1. You need much larger segments than I thought
If your DNA overlaps with another person who tested, you can see how long your matching segments are. Very short segments are usually just a coincidence (called Identical By State, or IBS) while longer segments are indicative of a common ancestor (Identical By Descent, or IBD). Chromosomes are measured in centimorgans (cM). I had previously heard that 7 cM was the length of shared DNA that indicated a common ancestor.
During the lecture I learned that at 7 cM, the chance that you inherited the DNA from a common ancestor (IBD) is only 30%; there is a 70% chance that the match is just a coincidence (IBS). At 8 cM the chances of having a common ancestor increase to 50/50. It is only at 10 cM that the chance that the match indicates a common ancestor gets over 99%.
Most of my matches are in the 7-10 cM range. Some of them made no sense to me, like a match that is 100% Polish while I’m 99% Dutch. With this new knowledge, I realize that my matching him was probably just a coincidence. I will focus my efforts on the few matches I have that are at 9 cM or above so there is an 80% or higher chance of us having a shared ancestor from whom we both inherited the same segment.
2. The relationship may be much more distant than predicted
When you receive your results, each match will not only show the length of DNA you share, but also have a predicted relationship. I knew that this was just an estimate, based on statistics. During the presentation I learned that a predicted 5th cousin could in reality be a 3rd or 4th cousin (15% chance) or a 6th to 8th cousin (50% chance). There’s even a 5% chance that the relationship is a 9th cousin or more distant! Only in 30% of the cases, will a predicted 5th cousin really be a 5th cousin.
Being 9th cousins means you share an ancestor in generation 11 if you count yourself as generation 1. At generation 11, I have found about 80% of my ancestors. Unfortunately, most of my matches have many more mystery lines. Most have hardly traced any lines back that far. If our common ancestor is in generation 11, there is only a small chance that this ancestor will already be in both our trees. This will make it hard to find the common ancestor although it may be possible to find a shared place of origin. At least that will give us some idea whether it is plausible that we share an ancestor further back.
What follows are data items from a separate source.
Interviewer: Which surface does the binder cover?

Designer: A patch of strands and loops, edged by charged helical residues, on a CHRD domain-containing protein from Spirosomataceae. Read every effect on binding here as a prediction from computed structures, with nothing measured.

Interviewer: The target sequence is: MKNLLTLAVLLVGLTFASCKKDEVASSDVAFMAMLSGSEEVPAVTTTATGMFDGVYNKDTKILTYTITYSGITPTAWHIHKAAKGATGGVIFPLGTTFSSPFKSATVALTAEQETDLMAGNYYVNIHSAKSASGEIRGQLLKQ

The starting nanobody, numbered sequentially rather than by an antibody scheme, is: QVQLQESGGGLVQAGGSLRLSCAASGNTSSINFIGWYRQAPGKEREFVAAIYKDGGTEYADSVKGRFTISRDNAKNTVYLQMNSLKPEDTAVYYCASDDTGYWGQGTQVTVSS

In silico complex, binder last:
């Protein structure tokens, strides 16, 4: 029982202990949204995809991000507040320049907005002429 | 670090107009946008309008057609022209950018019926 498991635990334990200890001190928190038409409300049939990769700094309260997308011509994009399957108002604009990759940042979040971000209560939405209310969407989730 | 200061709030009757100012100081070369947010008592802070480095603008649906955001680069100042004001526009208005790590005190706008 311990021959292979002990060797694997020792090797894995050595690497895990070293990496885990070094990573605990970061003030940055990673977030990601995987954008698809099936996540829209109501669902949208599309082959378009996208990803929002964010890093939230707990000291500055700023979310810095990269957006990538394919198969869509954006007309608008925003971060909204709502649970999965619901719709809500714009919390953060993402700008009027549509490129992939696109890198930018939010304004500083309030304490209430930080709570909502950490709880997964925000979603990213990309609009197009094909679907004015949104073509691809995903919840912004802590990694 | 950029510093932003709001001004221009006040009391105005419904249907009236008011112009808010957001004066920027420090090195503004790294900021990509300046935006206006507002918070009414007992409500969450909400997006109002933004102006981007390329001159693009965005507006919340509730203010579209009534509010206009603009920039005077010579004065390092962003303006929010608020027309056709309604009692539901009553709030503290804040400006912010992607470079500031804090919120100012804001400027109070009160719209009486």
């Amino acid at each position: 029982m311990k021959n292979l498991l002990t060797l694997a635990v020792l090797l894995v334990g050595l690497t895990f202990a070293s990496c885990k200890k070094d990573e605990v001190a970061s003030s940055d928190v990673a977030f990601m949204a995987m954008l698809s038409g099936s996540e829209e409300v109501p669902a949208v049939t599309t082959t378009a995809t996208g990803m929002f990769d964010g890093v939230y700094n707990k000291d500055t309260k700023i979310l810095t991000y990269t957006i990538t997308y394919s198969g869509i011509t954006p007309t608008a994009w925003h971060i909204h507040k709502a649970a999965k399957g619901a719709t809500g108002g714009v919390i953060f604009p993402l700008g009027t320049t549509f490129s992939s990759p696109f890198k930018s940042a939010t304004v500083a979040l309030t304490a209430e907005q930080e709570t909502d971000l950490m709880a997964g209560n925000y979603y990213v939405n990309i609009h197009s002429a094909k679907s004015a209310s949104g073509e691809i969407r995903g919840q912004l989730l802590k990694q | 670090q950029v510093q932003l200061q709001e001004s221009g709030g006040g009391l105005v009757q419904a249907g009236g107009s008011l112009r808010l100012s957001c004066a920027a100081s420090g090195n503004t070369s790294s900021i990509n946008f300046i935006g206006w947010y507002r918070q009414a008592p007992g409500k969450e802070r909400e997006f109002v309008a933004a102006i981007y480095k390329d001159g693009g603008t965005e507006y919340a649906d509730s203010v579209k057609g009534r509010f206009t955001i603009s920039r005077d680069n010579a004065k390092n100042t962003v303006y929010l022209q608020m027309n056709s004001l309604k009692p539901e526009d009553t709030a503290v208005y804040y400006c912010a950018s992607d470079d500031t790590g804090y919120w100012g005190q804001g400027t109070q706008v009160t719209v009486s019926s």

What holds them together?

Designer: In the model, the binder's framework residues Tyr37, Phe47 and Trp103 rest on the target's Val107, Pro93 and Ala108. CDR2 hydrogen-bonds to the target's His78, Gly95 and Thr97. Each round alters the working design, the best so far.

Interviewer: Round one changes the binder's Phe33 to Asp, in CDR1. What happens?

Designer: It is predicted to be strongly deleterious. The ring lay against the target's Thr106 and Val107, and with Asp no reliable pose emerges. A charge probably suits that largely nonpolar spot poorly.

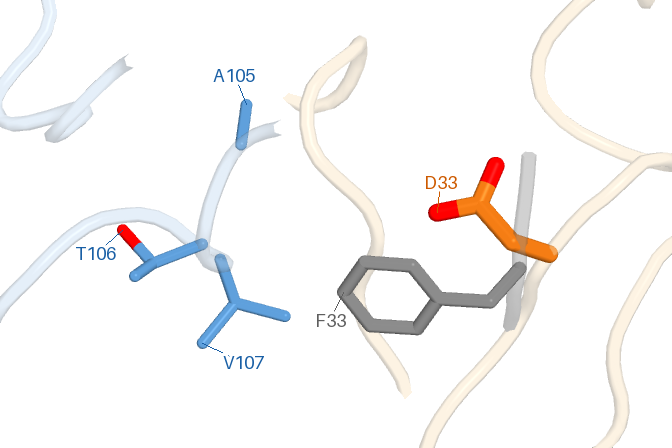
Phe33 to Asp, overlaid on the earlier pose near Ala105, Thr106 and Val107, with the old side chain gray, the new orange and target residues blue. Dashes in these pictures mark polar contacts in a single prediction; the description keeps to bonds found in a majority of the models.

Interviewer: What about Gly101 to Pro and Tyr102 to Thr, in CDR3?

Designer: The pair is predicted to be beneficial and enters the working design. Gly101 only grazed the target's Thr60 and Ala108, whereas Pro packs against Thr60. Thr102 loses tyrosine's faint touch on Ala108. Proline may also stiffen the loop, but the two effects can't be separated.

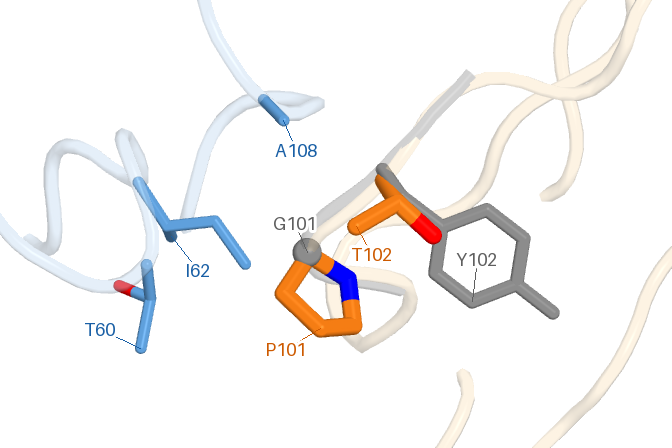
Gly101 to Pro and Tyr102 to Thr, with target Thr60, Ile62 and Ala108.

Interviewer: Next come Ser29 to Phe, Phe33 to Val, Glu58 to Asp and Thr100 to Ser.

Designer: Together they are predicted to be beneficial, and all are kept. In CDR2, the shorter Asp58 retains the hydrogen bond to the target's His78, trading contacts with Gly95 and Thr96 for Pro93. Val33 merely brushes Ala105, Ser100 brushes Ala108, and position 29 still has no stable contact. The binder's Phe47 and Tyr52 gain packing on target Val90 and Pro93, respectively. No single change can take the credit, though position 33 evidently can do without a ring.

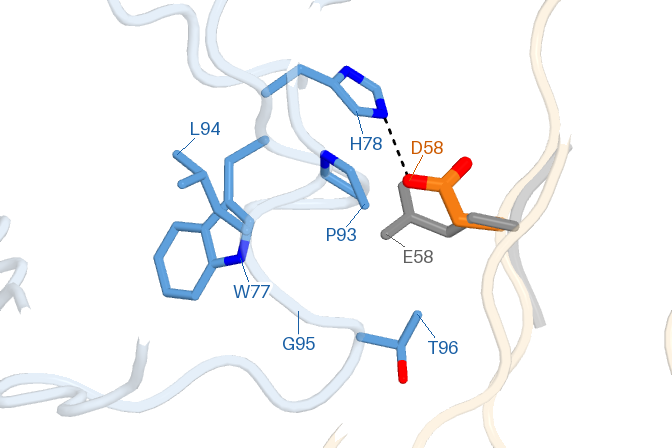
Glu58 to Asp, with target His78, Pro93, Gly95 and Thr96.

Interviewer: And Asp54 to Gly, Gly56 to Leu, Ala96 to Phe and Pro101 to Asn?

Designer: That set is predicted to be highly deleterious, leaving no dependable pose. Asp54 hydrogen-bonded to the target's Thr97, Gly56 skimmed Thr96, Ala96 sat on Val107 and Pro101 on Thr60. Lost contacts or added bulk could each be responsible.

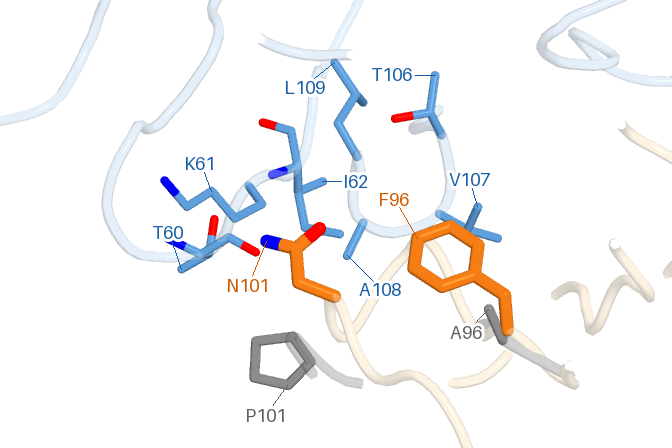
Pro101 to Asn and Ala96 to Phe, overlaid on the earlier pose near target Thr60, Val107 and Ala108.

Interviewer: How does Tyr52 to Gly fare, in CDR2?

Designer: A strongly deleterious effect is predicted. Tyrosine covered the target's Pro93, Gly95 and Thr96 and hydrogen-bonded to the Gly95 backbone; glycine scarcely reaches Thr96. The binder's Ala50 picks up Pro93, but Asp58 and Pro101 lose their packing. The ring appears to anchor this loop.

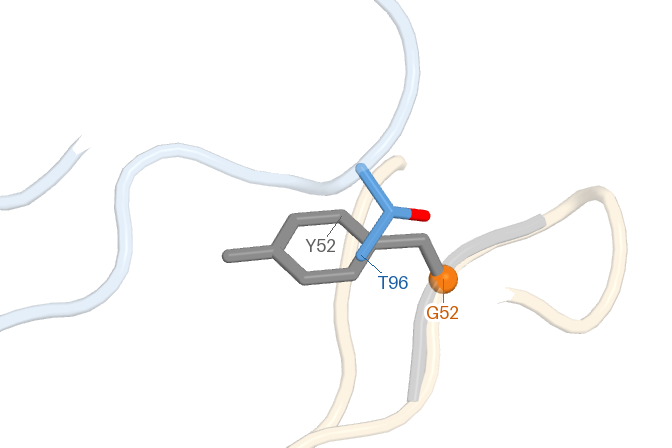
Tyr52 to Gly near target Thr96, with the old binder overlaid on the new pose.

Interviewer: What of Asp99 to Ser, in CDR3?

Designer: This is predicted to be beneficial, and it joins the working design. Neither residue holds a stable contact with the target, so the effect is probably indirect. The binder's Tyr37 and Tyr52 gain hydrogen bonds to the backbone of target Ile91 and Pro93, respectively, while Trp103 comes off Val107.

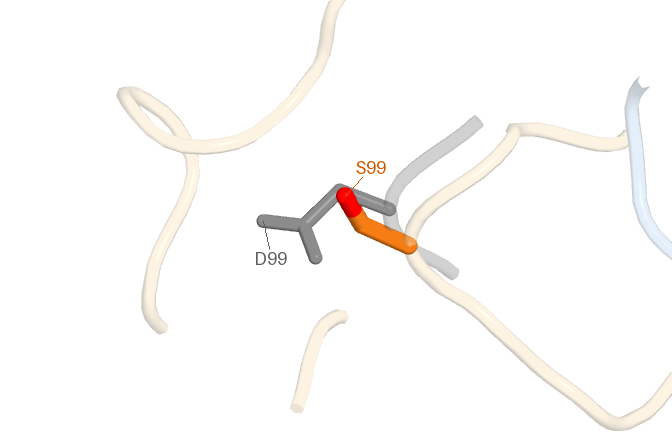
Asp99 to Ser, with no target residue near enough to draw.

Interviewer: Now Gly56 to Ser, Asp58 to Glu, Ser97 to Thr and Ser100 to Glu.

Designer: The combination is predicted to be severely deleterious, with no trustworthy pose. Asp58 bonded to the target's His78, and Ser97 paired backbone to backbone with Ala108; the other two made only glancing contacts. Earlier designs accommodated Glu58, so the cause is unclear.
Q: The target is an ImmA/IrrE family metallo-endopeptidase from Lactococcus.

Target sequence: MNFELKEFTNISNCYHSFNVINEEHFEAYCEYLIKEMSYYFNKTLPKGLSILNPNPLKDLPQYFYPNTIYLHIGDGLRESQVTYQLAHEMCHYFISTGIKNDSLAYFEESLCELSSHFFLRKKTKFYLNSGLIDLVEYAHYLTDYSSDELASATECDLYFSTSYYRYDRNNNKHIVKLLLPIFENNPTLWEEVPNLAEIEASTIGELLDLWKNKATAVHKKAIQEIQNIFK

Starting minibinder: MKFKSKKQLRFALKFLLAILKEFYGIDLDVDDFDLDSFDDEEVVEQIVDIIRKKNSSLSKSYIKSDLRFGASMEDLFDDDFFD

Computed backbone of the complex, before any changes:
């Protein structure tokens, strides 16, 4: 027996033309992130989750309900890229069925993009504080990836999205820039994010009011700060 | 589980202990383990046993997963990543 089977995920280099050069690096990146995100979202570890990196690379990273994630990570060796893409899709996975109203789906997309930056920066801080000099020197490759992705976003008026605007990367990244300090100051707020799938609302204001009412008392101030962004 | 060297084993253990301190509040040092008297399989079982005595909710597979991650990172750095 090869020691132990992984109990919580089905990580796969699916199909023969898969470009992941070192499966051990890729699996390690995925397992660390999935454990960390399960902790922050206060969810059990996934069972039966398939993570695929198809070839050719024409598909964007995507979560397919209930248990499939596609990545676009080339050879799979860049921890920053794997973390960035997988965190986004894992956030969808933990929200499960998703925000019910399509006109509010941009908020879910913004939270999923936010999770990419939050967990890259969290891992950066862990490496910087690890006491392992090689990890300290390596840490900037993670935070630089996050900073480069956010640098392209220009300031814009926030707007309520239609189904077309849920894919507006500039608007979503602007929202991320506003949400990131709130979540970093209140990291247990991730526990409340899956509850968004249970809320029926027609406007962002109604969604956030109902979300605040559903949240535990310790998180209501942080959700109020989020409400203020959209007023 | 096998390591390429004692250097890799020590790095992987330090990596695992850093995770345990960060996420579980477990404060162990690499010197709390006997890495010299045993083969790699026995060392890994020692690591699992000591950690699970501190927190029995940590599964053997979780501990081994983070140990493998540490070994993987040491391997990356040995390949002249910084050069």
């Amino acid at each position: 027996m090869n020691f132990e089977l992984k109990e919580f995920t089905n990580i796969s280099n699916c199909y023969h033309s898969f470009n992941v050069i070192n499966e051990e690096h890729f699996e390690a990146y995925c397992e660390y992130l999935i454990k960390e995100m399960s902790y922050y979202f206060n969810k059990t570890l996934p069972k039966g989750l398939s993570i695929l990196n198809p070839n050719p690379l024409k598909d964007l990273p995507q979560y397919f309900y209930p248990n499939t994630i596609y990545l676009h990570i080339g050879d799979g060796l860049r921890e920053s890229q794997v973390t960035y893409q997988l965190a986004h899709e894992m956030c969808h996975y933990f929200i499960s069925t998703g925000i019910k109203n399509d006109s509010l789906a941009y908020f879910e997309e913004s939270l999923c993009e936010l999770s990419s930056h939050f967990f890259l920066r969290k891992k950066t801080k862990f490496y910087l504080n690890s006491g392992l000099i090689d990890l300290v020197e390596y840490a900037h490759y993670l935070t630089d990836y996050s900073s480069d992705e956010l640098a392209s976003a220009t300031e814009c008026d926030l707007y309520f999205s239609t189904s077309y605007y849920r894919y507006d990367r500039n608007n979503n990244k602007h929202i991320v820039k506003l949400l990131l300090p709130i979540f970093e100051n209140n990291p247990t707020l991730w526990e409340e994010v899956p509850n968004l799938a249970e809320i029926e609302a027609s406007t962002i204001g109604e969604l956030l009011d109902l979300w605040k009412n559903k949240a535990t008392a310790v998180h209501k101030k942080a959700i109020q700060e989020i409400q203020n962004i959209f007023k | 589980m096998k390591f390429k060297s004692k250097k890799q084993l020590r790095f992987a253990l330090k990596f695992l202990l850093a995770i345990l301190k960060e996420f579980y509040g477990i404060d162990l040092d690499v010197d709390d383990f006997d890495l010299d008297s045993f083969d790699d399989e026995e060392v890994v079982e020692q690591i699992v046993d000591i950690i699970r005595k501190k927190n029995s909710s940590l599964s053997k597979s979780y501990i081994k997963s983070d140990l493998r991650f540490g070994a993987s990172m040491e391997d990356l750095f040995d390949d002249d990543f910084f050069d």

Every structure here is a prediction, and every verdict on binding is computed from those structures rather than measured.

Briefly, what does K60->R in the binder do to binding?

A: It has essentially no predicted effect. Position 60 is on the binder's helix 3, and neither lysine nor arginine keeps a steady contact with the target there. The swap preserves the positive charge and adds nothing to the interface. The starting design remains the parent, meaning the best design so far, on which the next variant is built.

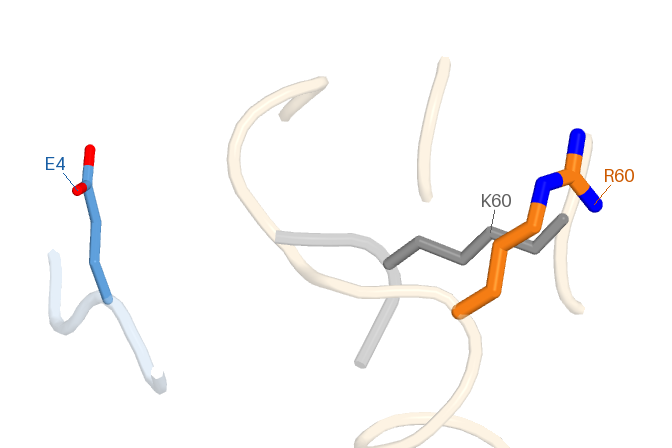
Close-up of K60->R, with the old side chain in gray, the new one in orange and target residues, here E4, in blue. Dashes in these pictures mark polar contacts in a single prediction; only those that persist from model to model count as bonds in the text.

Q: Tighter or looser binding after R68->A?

3. How to interpret matches that don’t match your parent
My mother and I both took an autosomal DNA-test and naturally share many matches. There are also many people who match me but not my mother. The obvious conclusion would be that they would match my father, who has not been tested. Since my father’s ancestors all come from the same region (the eastern part of the Achterhoek in Gelderland), and I have no mystery lines on his side in the first ten generations, that would mean that these matches would have to have ancestors from the Achterhoek. This was a very closed and endogamous community where hardly any outsiders settled since the Middle Ages. Thousands of people emigrated to the US from this region in the 19th century, so it is not a surprise that I would have many matches from my father’s side.
However, I have found several people who match me and not my mom but who do not have any ancestors that could have come from the Achterhoek. Some of them will come from the British Isles, some will have early New Netherland roots but nothing more recent. I wondered if there could be a fluke, that these people did match my mother after all but did not show up because of some no-calls (missing data points in the results). She has some cousins emigrating to New Netherland in the 17th century. I asked a question about this, and the presenter explained that if the match shares a large segment (>15 cM) with me, than not matching my mother definitely means the match is on my father’s side.
Looking again at these unexplained matches, I noticed that most of them are nowhere near the 15 cM range, but in the 7-10 cM range. I now think they might be Identical By State, rather than actual cousins (see the first point).
I really enjoyed the presentation and believe it will save me from a lot of wild goose chases. Thank you FamilyTreeDNA, for sponsoring these workshops!